When she was old enough, Dempsey read through the newspaper articles her grandparents had kept from the time of her dad’s death.
She also looked through the thousands of sympathy cards her mum had been sent, most from complete strangers who wanted to offer words of comfort.
“I can’t remember growing up not knowing. I was always told ‘daddy’s in heaven’ or whatever,” she explained.
“You go through different stages of grief growing up, but it was always explained to me in a very age-appropriate way.
“I grew up a lot quicker than most kids because of the experiences I’d had. And I always said I was going to be a police officer as well.”
While Dempsey had never had a particular desire to become a firearms officer, an incident at work led her to follow in her dad’s footsteps and join the specialist division.

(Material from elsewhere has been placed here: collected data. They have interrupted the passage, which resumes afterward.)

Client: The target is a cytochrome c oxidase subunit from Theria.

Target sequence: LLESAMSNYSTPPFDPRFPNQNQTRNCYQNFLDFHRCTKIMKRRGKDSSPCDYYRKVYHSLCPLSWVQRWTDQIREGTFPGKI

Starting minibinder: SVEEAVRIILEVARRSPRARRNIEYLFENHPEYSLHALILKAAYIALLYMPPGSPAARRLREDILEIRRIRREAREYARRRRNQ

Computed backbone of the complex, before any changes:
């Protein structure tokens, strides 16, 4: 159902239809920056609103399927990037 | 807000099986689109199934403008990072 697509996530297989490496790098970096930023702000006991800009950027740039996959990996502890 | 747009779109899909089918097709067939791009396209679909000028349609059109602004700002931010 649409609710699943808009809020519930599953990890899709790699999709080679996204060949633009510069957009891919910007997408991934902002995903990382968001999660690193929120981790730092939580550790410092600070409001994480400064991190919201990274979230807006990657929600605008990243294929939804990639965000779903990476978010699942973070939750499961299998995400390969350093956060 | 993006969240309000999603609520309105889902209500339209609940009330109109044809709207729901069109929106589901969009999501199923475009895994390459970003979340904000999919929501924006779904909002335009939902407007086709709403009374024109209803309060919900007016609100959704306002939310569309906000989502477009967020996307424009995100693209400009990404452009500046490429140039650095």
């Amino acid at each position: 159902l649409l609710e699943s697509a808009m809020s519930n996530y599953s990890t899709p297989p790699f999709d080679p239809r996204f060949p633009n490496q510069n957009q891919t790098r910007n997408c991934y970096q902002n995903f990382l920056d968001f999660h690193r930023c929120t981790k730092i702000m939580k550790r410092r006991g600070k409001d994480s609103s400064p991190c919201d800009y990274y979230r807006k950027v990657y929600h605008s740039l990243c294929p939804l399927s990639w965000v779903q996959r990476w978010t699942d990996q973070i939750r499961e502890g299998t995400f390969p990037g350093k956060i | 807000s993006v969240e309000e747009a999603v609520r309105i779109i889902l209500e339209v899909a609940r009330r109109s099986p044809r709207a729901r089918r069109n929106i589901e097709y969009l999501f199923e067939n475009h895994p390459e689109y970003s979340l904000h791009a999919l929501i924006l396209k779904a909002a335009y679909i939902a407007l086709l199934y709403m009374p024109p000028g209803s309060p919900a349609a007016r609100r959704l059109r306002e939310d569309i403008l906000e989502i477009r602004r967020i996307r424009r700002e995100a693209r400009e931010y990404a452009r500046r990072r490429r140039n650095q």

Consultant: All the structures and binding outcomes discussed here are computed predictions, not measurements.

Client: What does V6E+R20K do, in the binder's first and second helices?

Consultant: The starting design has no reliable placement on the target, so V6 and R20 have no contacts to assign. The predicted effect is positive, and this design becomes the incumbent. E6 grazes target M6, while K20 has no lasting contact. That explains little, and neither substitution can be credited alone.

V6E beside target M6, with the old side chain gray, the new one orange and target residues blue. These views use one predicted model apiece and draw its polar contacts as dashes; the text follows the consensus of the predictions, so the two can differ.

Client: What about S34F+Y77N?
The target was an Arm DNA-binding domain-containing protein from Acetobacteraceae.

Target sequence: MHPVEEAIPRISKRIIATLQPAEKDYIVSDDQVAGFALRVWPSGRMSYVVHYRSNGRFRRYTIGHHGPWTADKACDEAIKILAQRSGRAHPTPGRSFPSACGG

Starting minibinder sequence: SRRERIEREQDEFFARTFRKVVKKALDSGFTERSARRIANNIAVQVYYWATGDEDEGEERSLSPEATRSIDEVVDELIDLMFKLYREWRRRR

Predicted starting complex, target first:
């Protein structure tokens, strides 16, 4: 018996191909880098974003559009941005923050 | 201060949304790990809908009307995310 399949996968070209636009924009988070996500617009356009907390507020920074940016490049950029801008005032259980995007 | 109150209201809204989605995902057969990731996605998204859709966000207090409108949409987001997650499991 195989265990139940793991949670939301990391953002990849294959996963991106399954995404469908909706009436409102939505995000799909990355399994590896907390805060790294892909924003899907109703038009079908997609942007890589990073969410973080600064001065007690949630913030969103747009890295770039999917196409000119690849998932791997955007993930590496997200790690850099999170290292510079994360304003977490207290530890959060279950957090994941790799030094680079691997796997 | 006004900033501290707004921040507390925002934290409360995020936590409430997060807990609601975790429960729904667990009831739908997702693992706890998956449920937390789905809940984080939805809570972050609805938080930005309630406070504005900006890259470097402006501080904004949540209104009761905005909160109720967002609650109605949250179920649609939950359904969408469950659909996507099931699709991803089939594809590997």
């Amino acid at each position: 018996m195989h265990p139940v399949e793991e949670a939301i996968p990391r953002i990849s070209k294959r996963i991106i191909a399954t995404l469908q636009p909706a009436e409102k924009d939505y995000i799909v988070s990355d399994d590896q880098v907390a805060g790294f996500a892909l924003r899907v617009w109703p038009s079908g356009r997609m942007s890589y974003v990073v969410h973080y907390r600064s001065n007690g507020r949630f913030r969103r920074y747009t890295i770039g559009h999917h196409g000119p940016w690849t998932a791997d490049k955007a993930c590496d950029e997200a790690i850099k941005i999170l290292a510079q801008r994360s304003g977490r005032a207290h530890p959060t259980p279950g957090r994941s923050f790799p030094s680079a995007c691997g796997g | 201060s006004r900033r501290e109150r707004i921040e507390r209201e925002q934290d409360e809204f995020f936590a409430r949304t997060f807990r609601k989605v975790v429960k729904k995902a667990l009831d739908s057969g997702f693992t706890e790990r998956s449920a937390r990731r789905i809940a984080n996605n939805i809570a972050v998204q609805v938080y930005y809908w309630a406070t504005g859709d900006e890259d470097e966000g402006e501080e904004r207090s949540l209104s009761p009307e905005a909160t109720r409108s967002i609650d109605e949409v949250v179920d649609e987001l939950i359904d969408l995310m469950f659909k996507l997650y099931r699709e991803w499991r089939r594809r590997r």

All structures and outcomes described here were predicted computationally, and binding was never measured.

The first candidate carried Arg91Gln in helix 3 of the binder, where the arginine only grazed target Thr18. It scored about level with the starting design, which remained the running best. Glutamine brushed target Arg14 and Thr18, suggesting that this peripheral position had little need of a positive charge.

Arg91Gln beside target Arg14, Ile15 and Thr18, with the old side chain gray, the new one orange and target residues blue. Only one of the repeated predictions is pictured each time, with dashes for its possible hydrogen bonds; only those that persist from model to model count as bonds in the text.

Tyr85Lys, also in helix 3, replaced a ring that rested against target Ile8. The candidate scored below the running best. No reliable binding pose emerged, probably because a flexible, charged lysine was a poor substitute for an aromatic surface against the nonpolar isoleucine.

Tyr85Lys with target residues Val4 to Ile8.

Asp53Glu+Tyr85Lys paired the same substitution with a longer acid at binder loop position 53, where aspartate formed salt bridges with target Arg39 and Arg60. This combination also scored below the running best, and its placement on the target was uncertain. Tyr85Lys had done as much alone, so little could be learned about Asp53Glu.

“I had been a response officer in Glasgow and we had a siege basically, a kind of violent incident in my division that we were containing and locking down until we got further support,” she said.
“It was firearms officers who turned up to deal with the siege, so I remember standing there containing the locus for them and when they arrived I just was like, ‘that’s the coolest thing I’ve ever seen in my life. I absolutely have to be a part of that’.”
“The last time [my mum] ever saw my dad, he walked out the door with his uniform on and he never ever came home. Now I do that on a regular basis and she has to watch that”
PC Stuart Simpson’s name is one of 350 engraved onto the memorial stones at Police Scotland’s Tulliallan headquarters. Dempsey has visited the memorial with her mum.
She said: “For my mum, every time we do something like that, it just takes her right back. As much as it’s nice to remember, for my mum it’s still very painful to do every year.
“As much as my mum never wanted me to join the police, she’s very proud that I have done.
“Obviously the last time she ever saw my dad, he walked out the door with his uniform on and he never ever came home. Now I do that on a regular basis and she has to watch that. It can’t be easy for her.”